Odirley Isidoro publica mais um texto em sua coluna no portal SRzd.
Natural de São Paulo, nasceu no bairro do Parque Peruche, na Zona Norte da cidade. Poeta, escritor, pesquisador e sambista. Ao longo de sua trajetória, foi ritmista das escolas de samba Unidos do Peruche e Morro da Casa Verde, além de ser um dos fundadores da Acadêmicos de São Paulo.
As publicações são semanais, sempre às terças-feiras, na página principal da editoria do Carnaval de São Paulo. Leia, comente e compartilhe!
Em 26 de fevereiro de 1990 as cores explodiam em nossos olhos com a luz do sol matinal.
Nas bancas de jornal “pipocavam” as matérias sobre as noites de folia. Entre as propagandas da época e os problemas da cidade, o Carnaval era a capa das principais mídias e vinha recheado com tudo que se pode imaginar de convite para curtir os Bailes no Palace e demais clubes, além da ressaca pós noites de folia na Avenida Tiradentes.
Dias antes dos desfiles de momo, Joãozinho Trinta disse: “São Paulo está a caminho de ter um excelente Carnaval. Afinal, a cidade se transformou em um verdadeiro país e tem tudo para fazer um espetáculo”.
Todas as escolas se preparavam para trazer inovações, o perfume do Carnaval ganhava requintes de lembrança como aquele aroma de alfazema que nossas avós usavam e ficavam no ar.
Nós teríamos naquelas noites a certeza de evolução desde a Avenida São João, mas com a mensagem que o evento trazia: “Carnaval do povo para o povo”.
Sem percebermos, ali nascerá um ritual de adeus ao negro piso da Tiradentes e suas infinitas arquibancadas de madeira, as famosas aglomerações e cordões policiais na cabeceira da pista para as escolas poderem desfilar, o trânsito maluco de pessoas e carros alegóricos no centro da maior cidade do país e aquele rastro de espelhos, lantejoulas, paetês! Saudade!
Quando a massa alvinegra dos Gaviões da Fiel pisou na Avenida às 21h com o sempre jovem Ernesto Teixeira, que na época era “Ernesto dos Gaviões”, eles não imaginavam que estavam contando não apenas a história baseada em Ícaro, sobre o homem e o desejo de voar, eles estavam abrindo as asas para um momento de modernização de nosso Carnaval.

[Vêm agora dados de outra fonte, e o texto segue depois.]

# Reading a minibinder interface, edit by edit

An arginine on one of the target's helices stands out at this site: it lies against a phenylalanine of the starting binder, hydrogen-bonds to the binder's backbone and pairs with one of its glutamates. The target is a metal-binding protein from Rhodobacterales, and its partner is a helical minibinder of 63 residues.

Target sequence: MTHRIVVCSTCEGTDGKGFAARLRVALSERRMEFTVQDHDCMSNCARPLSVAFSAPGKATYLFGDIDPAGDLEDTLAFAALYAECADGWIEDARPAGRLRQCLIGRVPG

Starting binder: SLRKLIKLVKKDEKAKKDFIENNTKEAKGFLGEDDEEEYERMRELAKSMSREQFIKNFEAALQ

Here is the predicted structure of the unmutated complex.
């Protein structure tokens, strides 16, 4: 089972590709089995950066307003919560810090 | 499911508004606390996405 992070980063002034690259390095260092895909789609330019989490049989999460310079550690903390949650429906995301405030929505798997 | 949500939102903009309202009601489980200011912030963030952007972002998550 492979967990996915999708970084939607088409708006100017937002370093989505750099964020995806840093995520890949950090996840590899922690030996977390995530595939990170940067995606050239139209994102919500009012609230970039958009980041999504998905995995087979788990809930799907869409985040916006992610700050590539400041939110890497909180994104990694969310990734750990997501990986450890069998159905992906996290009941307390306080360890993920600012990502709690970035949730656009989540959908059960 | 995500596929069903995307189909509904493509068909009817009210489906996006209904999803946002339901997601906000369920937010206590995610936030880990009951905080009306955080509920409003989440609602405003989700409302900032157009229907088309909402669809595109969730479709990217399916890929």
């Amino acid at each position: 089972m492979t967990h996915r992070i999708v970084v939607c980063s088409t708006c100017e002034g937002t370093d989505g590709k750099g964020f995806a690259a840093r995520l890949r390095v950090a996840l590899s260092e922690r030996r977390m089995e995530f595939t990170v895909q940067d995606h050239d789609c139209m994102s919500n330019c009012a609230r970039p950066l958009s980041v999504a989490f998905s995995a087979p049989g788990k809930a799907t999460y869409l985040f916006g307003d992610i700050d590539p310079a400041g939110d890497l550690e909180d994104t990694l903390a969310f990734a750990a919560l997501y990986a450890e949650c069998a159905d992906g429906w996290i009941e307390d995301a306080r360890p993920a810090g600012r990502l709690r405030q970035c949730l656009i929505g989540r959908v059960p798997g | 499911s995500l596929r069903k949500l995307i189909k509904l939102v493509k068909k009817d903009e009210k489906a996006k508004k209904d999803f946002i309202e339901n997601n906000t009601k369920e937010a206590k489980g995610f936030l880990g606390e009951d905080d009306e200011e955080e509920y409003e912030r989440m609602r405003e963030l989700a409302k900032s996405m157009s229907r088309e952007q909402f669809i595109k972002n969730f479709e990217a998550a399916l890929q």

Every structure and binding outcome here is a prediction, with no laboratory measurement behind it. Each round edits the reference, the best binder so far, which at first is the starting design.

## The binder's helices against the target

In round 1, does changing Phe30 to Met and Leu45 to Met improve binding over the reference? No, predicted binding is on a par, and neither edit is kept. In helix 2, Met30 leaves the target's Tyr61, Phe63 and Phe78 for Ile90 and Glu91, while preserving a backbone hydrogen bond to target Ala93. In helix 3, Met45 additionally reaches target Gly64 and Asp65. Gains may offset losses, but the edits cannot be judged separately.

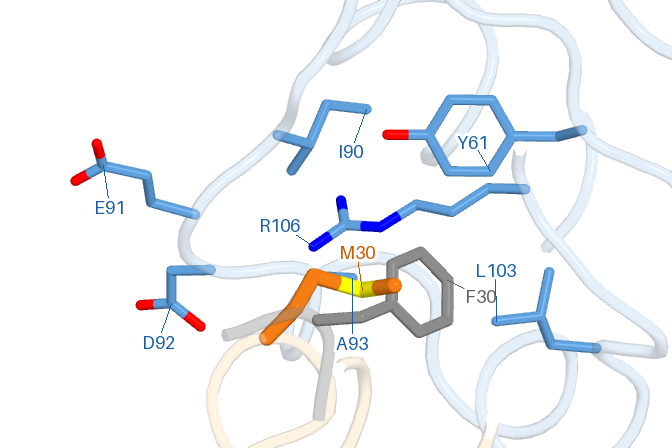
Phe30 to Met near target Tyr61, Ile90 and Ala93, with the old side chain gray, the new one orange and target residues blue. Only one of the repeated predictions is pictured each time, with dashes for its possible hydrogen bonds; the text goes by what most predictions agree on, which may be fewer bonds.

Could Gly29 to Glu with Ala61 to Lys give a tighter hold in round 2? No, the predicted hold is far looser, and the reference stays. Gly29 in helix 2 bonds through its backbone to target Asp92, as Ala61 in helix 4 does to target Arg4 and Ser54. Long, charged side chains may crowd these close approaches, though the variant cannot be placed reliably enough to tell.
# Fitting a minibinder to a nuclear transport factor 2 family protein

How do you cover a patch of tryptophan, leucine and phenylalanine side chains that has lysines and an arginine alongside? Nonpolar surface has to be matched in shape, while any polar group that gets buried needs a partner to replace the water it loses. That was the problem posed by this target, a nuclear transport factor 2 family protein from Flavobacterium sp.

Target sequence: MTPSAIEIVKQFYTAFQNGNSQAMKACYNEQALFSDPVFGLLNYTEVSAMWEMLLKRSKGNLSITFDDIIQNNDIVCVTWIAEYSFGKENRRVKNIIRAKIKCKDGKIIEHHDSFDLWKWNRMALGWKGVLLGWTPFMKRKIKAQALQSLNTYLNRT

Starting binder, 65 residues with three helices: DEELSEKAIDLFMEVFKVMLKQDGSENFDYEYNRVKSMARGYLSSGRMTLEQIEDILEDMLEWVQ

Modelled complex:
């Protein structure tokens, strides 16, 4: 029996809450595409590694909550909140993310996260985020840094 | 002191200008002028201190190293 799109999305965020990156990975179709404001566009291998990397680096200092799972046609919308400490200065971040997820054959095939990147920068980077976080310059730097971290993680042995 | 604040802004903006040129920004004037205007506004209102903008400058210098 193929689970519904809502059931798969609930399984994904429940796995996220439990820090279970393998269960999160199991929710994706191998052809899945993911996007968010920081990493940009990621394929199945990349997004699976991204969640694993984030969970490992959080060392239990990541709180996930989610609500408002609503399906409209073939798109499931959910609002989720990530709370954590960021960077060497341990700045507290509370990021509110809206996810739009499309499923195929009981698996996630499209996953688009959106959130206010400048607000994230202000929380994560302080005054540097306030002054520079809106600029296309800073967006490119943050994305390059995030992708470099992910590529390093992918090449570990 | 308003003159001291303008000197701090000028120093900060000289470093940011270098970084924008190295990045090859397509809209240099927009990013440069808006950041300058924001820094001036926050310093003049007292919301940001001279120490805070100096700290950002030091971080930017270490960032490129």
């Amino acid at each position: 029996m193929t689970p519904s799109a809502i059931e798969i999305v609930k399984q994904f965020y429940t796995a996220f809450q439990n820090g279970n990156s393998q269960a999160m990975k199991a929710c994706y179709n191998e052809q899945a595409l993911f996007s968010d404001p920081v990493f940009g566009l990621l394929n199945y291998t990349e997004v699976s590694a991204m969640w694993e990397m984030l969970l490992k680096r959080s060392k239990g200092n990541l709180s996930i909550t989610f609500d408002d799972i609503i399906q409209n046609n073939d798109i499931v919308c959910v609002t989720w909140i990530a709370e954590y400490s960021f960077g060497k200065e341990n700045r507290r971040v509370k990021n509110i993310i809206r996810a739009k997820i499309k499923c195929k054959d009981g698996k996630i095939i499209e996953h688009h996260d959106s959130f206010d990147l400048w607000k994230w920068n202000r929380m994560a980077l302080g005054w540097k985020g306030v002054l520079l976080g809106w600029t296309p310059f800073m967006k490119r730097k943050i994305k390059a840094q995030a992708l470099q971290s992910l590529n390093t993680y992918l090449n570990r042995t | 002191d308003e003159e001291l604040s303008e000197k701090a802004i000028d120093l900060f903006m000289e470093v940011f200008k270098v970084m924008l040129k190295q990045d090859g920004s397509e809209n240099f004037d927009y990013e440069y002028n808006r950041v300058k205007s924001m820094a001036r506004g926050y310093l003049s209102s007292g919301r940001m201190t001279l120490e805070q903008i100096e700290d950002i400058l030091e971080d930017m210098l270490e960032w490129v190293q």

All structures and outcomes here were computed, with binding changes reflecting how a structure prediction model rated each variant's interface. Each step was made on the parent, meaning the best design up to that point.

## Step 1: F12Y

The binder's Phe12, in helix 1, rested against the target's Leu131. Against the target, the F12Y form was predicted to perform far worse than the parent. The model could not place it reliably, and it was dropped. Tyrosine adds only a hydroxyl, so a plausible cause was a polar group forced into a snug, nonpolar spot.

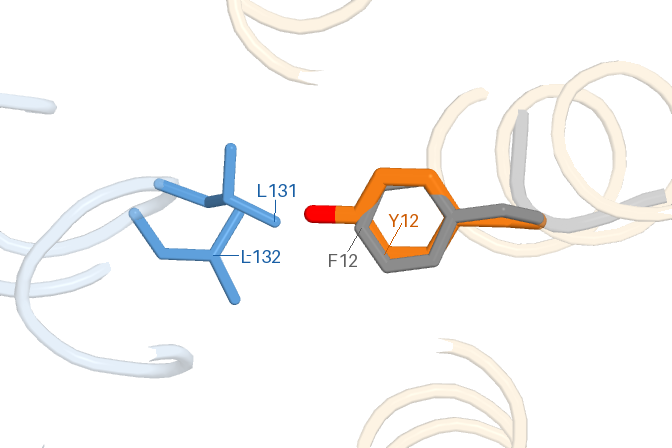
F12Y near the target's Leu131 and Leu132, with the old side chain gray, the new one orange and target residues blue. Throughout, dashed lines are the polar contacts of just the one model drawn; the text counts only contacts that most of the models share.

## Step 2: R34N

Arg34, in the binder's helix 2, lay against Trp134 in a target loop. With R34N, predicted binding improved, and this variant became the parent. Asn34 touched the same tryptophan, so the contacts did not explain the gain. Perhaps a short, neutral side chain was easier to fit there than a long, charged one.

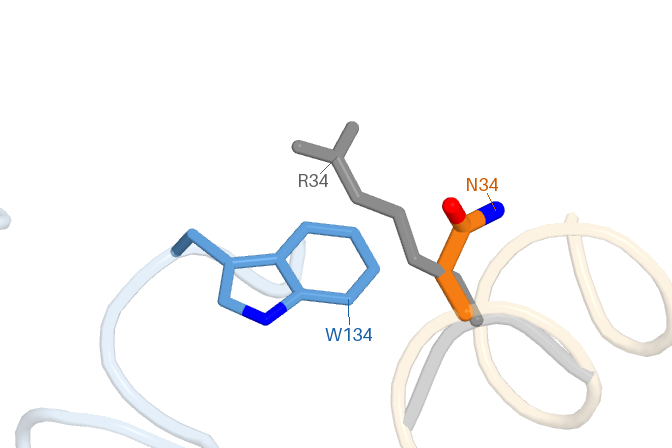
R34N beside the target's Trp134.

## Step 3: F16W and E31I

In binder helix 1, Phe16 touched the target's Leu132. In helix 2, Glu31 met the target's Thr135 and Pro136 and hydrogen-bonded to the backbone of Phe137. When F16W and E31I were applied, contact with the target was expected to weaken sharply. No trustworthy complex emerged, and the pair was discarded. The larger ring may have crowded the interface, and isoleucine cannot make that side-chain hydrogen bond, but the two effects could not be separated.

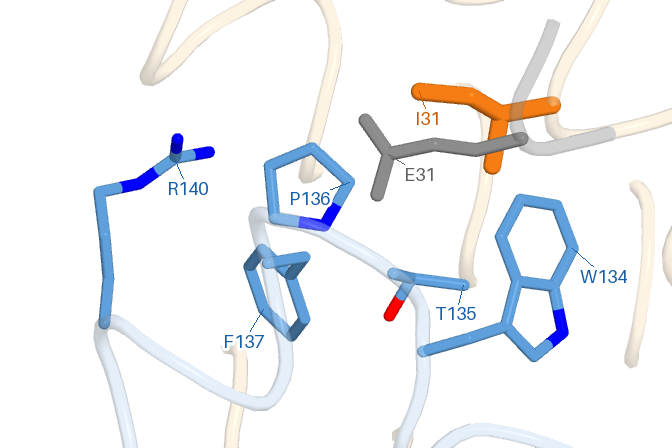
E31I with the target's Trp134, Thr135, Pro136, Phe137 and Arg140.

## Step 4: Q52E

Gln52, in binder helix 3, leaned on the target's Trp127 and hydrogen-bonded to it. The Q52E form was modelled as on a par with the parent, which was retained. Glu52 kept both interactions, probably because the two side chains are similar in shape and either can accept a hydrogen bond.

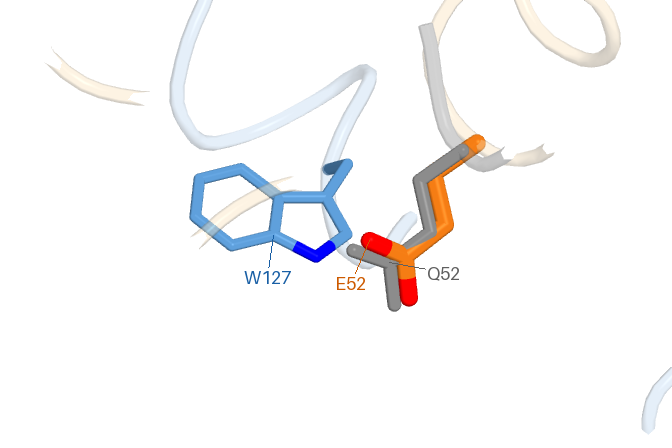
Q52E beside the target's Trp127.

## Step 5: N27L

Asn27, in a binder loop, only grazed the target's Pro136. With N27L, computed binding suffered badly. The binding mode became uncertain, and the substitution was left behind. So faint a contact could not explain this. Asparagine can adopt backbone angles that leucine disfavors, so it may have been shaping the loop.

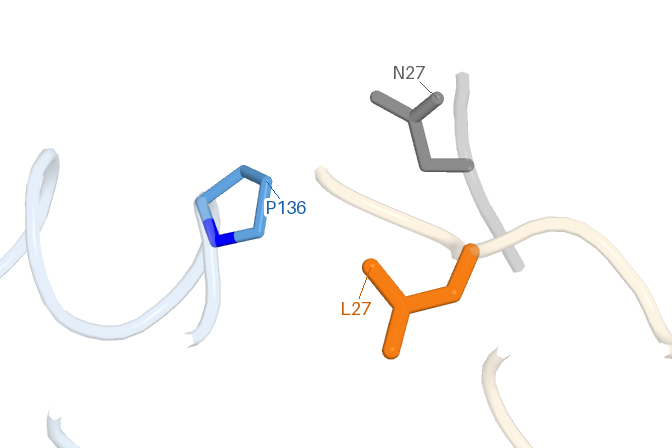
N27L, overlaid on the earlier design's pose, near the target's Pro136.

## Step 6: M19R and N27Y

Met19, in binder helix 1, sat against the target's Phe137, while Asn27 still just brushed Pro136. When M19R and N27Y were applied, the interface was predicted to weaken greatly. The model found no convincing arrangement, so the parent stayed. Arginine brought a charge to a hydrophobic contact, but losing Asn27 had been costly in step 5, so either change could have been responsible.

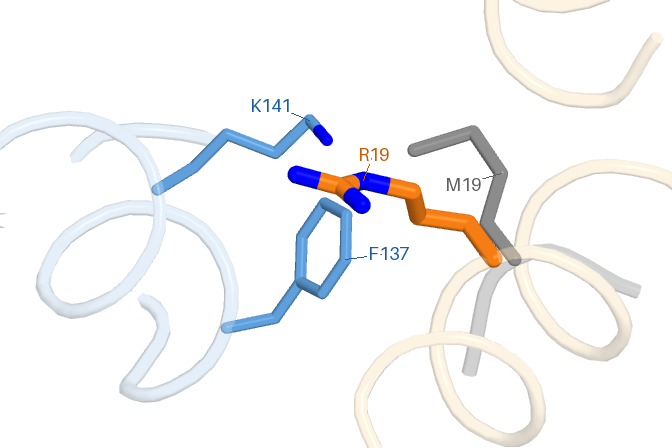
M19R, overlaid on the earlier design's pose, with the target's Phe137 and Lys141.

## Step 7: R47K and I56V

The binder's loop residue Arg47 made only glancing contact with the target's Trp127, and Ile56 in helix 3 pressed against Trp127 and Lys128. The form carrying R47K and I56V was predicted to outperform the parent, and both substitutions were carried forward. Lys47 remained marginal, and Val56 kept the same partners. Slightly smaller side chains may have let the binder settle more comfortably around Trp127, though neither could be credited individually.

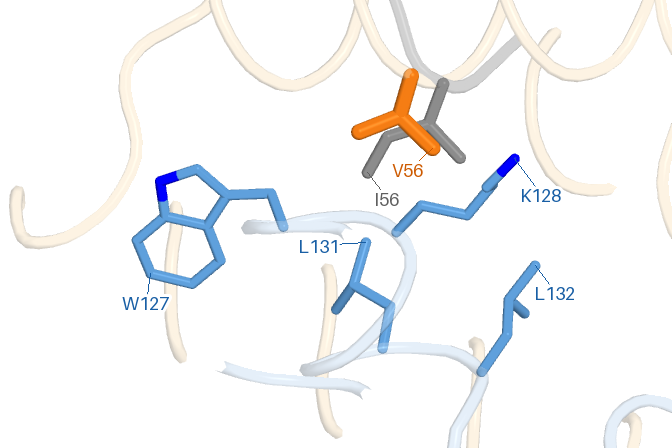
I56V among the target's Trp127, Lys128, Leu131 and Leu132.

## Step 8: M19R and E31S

Todos os conceitos que foram usados desde a oficialização em 1968 se encerrariam ali, abrindo precedentes para um formato mais luxuoso, mais artístico, mais teatralizado, mais visual.
Ao passar de cada escola naquela chuvosa noite se via a comunhão entre as pessoas, seja para dividir um guarda-chuva, tomar um copo de café ou comer um frango assado.
Era o momento de confraternizar, afinal, os ingressos já tinham um preço “salgado” e as pessoas suavam muito para estar ali.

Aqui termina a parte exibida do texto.